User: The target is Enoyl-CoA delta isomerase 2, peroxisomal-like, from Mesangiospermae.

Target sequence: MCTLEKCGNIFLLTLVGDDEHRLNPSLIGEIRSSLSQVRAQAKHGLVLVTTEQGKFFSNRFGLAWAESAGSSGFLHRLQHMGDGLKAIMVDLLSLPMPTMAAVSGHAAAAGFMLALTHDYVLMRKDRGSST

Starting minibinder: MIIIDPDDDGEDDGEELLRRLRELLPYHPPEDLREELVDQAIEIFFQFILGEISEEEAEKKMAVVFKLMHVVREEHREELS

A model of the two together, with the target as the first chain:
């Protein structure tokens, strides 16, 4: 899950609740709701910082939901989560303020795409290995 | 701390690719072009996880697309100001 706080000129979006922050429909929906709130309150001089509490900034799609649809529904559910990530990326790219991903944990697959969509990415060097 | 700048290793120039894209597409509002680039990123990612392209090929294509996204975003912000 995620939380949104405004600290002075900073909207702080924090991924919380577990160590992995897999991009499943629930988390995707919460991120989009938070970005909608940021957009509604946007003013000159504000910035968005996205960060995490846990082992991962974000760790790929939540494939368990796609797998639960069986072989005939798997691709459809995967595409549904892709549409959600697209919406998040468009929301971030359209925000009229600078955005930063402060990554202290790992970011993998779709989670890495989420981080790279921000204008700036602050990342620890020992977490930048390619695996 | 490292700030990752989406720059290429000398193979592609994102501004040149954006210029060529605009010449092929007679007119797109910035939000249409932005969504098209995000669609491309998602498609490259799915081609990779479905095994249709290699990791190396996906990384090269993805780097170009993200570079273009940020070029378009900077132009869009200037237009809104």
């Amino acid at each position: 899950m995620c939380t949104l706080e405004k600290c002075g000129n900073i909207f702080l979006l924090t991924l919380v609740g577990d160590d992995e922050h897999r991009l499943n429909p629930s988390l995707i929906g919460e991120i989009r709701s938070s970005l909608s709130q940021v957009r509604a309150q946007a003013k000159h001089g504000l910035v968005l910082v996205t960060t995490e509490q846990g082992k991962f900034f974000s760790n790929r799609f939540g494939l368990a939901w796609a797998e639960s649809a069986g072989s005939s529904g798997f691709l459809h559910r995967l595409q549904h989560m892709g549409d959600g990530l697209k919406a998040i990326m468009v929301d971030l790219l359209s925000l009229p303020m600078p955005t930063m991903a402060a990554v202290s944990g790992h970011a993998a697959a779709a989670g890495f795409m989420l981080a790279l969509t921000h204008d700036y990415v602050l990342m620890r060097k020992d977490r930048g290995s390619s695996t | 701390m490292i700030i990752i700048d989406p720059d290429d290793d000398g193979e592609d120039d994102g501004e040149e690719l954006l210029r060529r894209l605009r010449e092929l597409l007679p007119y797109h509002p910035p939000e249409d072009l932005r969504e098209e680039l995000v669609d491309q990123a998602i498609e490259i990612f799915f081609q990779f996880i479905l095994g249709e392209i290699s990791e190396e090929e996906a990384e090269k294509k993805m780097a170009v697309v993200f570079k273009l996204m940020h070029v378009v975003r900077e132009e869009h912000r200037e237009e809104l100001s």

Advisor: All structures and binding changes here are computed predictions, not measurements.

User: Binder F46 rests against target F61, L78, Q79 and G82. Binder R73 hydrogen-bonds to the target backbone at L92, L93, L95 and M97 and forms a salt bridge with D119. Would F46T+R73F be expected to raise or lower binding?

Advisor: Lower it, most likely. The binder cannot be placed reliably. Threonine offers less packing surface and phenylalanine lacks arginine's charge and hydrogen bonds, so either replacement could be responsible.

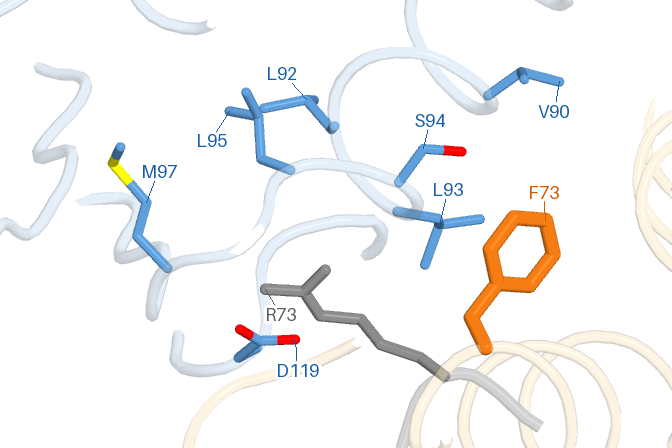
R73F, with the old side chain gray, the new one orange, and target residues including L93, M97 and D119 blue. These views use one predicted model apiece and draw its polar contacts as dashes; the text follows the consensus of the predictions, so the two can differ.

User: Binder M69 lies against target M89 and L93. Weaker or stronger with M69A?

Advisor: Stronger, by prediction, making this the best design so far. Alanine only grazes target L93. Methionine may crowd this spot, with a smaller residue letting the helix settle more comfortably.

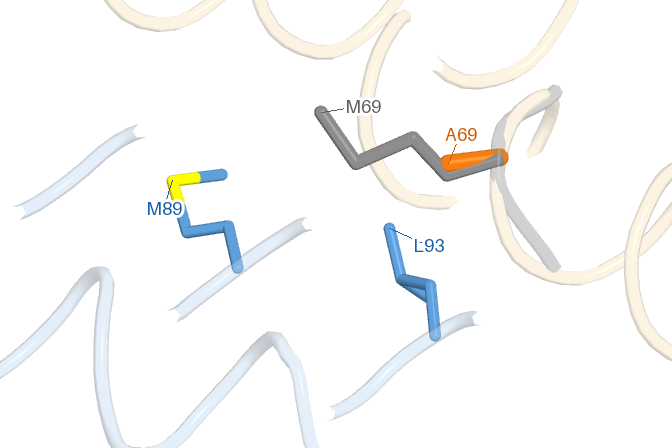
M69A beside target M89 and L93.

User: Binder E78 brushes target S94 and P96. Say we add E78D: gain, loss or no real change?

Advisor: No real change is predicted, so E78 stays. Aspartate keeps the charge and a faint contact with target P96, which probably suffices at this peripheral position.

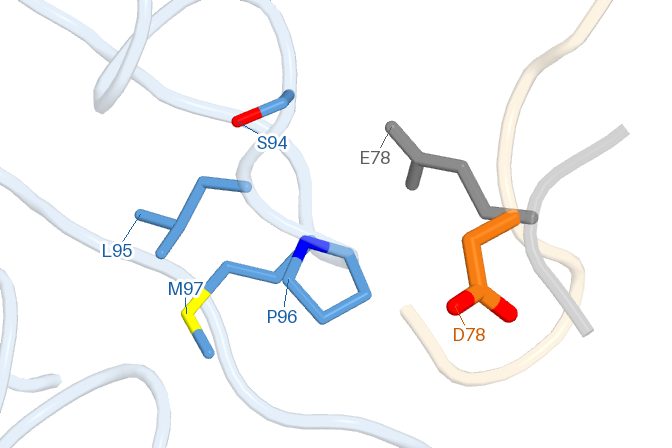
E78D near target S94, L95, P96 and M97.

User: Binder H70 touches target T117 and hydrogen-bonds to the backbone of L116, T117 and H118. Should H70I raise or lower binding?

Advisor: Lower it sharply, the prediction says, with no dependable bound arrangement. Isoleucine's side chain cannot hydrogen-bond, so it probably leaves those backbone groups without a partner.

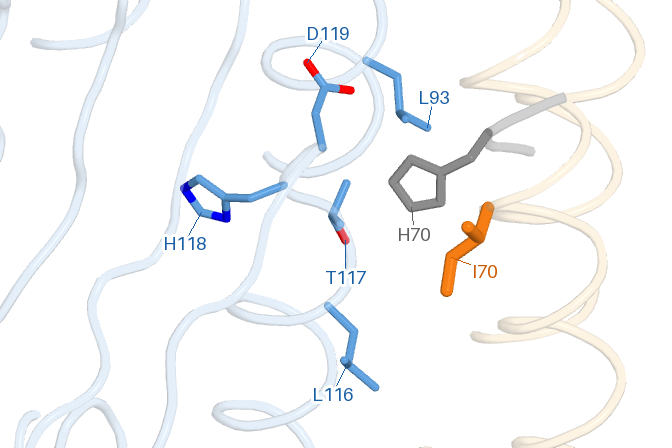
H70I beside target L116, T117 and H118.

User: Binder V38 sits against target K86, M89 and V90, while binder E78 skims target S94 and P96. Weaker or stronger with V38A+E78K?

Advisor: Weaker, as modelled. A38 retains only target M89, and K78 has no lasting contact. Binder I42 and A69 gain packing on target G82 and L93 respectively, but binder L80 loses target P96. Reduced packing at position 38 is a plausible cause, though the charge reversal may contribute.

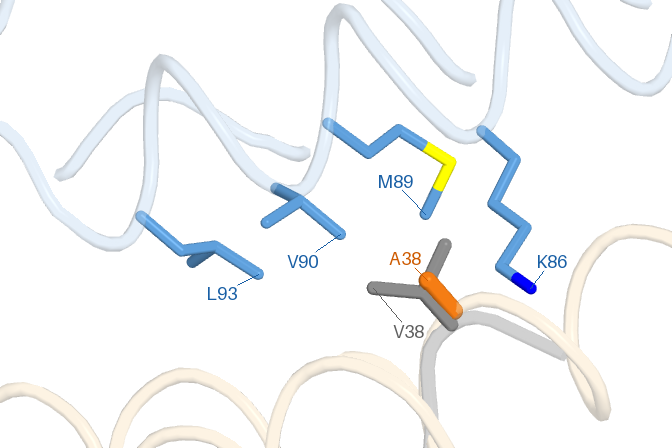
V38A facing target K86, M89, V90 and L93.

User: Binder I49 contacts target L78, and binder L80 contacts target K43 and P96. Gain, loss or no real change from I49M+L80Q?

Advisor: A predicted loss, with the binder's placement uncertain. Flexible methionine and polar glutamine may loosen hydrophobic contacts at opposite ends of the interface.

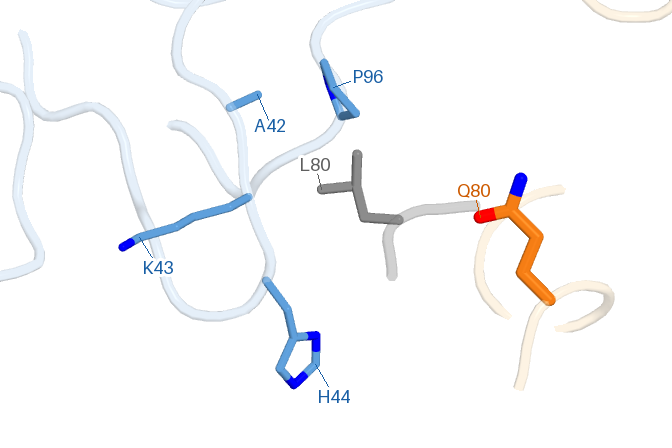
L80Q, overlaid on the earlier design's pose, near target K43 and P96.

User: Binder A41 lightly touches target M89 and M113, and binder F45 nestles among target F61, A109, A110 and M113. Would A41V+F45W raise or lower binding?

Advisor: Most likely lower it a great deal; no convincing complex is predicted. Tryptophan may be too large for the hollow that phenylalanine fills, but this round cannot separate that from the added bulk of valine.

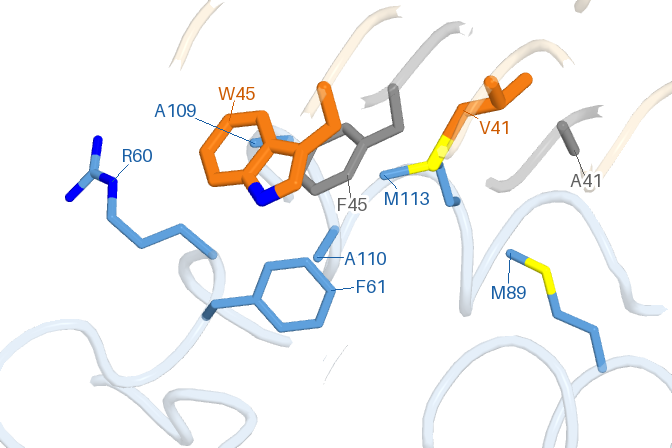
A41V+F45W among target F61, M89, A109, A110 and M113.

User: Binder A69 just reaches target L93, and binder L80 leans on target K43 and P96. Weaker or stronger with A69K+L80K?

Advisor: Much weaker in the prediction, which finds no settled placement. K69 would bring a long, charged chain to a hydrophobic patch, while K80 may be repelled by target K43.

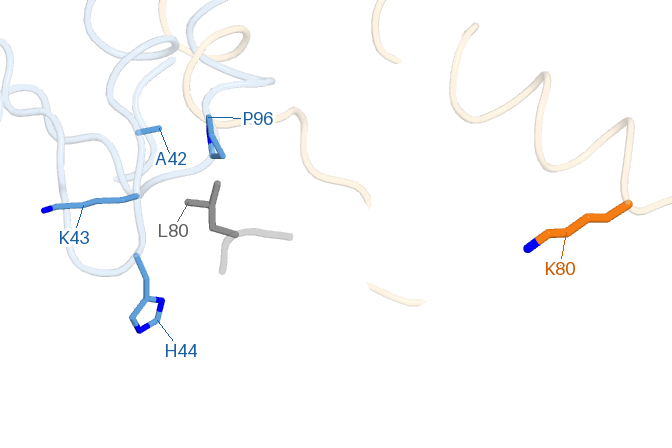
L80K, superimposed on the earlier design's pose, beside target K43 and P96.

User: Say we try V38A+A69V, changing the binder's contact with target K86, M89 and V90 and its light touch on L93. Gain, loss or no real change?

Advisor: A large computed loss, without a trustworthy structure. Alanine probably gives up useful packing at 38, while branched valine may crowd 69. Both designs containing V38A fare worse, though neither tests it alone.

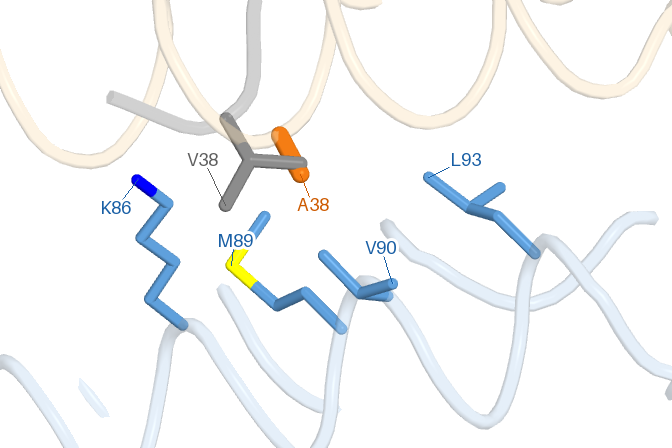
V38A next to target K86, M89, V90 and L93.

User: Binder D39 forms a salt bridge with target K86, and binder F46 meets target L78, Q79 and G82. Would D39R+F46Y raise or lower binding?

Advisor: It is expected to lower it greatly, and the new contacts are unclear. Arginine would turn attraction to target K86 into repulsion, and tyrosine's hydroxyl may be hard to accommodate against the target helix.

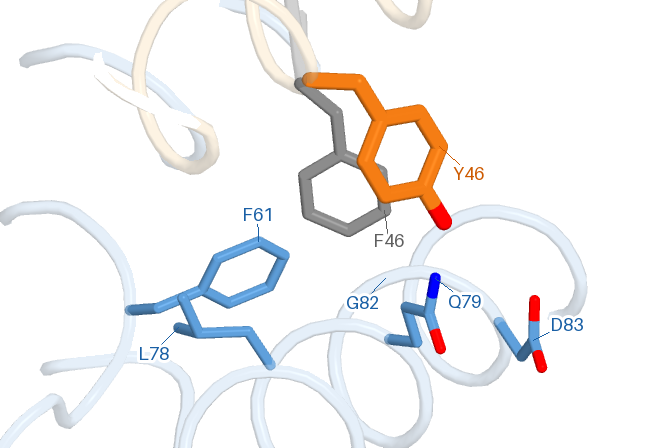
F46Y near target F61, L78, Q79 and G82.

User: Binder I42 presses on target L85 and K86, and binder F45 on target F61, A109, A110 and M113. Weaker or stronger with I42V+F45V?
┄┄┄┄┄┄┄┄┄┄
• ASSIGNMENT:
All lines above starting at the one with "Advisor: A large" and ending at the one with "V38A next to target K86, M89, V90 and L93.", inclusive, are to be printed again exactly, with the pictures left out.

• RESPONSE FOR THIS EXERCISE:
Advisor: A large computed loss, without a trustworthy structure. Alanine probably gives up useful packing at 38, while branched valine may crowd 69. Both designs containing V38A fare worse, though neither tests it alone.

V38A next to target K86, M89, V90 and L93.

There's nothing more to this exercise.